- **Problem to work on**
Every entry, from first to last, is to be retyped without any alteration.

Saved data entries
'''

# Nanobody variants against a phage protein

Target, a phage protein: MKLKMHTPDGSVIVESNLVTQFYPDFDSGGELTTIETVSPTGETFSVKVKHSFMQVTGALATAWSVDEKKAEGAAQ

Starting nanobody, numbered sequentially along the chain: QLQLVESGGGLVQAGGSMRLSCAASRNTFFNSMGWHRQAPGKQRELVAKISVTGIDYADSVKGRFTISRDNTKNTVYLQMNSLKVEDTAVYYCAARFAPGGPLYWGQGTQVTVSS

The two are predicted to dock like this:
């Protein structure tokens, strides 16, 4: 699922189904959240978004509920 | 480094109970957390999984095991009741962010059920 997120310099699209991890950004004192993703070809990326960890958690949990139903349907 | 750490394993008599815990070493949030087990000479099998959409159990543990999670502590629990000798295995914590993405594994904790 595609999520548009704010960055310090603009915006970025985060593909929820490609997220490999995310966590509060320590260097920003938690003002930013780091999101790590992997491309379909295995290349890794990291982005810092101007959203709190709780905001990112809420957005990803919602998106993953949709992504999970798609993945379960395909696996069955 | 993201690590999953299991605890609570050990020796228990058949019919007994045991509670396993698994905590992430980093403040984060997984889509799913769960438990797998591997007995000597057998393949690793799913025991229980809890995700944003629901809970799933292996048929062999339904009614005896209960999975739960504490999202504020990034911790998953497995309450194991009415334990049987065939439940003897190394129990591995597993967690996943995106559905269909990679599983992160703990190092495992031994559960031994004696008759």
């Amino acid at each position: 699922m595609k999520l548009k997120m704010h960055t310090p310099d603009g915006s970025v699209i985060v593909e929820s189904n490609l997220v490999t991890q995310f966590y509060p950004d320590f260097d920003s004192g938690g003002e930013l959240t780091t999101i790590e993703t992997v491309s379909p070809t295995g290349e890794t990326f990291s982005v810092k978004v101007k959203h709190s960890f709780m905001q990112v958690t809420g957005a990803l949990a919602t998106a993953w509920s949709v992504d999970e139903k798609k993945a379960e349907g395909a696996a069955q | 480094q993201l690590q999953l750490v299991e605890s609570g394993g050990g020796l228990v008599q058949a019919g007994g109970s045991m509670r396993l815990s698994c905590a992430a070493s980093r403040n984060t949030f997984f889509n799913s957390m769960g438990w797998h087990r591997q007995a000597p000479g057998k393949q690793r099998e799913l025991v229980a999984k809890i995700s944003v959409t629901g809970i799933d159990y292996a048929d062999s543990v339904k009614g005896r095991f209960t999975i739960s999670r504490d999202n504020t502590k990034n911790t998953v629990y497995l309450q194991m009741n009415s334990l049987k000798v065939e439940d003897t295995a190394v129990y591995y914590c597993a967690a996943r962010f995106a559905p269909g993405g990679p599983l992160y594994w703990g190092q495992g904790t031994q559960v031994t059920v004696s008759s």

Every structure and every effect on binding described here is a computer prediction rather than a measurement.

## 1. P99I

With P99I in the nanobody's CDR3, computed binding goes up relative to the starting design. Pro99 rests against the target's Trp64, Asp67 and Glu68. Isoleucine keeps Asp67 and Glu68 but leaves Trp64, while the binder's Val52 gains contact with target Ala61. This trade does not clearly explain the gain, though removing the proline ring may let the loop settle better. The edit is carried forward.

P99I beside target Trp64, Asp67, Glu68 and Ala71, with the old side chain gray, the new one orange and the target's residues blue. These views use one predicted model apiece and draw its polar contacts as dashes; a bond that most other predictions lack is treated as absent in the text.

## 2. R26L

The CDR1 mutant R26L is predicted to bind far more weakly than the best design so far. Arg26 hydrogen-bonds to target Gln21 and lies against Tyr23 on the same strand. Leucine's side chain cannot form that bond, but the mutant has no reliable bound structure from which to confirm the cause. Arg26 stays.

'''

- **Response**
# Nanobody variants against a phage protein

Target, a phage protein: MKLKMHTPDGSVIVESNLVTQFYPDFDSGGELTTIETVSPTGETFSVKVKHSFMQVTGALATAWSVDEKKAEGAAQ

Starting nanobody, numbered sequentially along the chain: QLQLVESGGGLVQAGGSMRLSCAASRNTFFNSMGWHRQAPGKQRELVAKISVTGIDYADSVKGRFTISRDNTKNTVYLQMNSLKVEDTAVYYCAARFAPGGPLYWGQGTQVTVSS

The two are predicted to dock like this:
């Protein structure tokens, strides 16, 4: 699922189904959240978004509920 | 480094109970957390999984095991009741962010059920 997120310099699209991890950004004192993703070809990326960890958690949990139903349907 | 750490394993008599815990070493949030087990000479099998959409159990543990999670502590629990000798295995914590993405594994904790 595609999520548009704010960055310090603009915006970025985060593909929820490609997220490999995310966590509060320590260097920003938690003002930013780091999101790590992997491309379909295995290349890794990291982005810092101007959203709190709780905001990112809420957005990803919602998106993953949709992504999970798609993945379960395909696996069955 | 993201690590999953299991605890609570050990020796228990058949019919007994045991509670396993698994905590992430980093403040984060997984889509799913769960438990797998591997007995000597057998393949690793799913025991229980809890995700944003629901809970799933292996048929062999339904009614005896209960999975739960504490999202504020990034911790998953497995309450194991009415334990049987065939439940003897190394129990591995597993967690996943995106559905269909990679599983992160703990190092495992031994559960031994004696008759």
């Amino acid at each position: 699922m595609k999520l548009k997120m704010h960055t310090p310099d603009g915006s970025v699209i985060v593909e929820s189904n490609l997220v490999t991890q995310f966590y509060p950004d320590f260097d920003s004192g938690g003002e930013l959240t780091t999101i790590e993703t992997v491309s379909p070809t295995g290349e890794t990326f990291s982005v810092k978004v101007k959203h709190s960890f709780m905001q990112v958690t809420g957005a990803l949990a919602t998106a993953w509920s949709v992504d999970e139903k798609k993945a379960e349907g395909a696996a069955q | 480094q993201l690590q999953l750490v299991e605890s609570g394993g050990g020796l228990v008599q058949a019919g007994g109970s045991m509670r396993l815990s698994c905590a992430a070493s980093r403040n984060t949030f997984f889509n799913s957390m769960g438990w797998h087990r591997q007995a000597p000479g057998k393949q690793r099998e799913l025991v229980a999984k809890i995700s944003v959409t629901g809970i799933d159990y292996a048929d062999s543990v339904k009614g005896r095991f209960t999975i739960s999670r504490d999202n504020t502590k990034n911790t998953v629990y497995l309450q194991m009741n009415s334990l049987k000798v065939e439940d003897t295995a190394v129990y591995y914590c597993a967690a996943r962010f995106a559905p269909g993405g990679p599983l992160y594994w703990g190092q495992g904790t031994q559960v031994t059920v004696s008759s």

Every structure and every effect on binding described here is a computer prediction rather than a measurement.

## 1. P99I

With P99I in the nanobody's CDR3, computed binding goes up relative to the starting design. Pro99 rests against the target's Trp64, Asp67 and Glu68. Isoleucine keeps Asp67 and Glu68 but leaves Trp64, while the binder's Val52 gains contact with target Ala61. This trade does not clearly explain the gain, though removing the proline ring may let the loop settle better. The edit is carried forward.

P99I beside target Trp64, Asp67, Glu68 and Ala71, with the old side chain gray, the new one orange and the target's residues blue. These views use one predicted model apiece and draw its polar contacts as dashes; a bond that most other predictions lack is treated as absent in the text.

## 2. R26L

The CDR1 mutant R26L is predicted to bind far more weakly than the best design so far. Arg26 hydrogen-bonds to target Gln21 and lies against Tyr23 on the same strand. Leucine's side chain cannot form that bond, but the mutant has no reliable bound structure from which to confirm the cause. Arg26 stays.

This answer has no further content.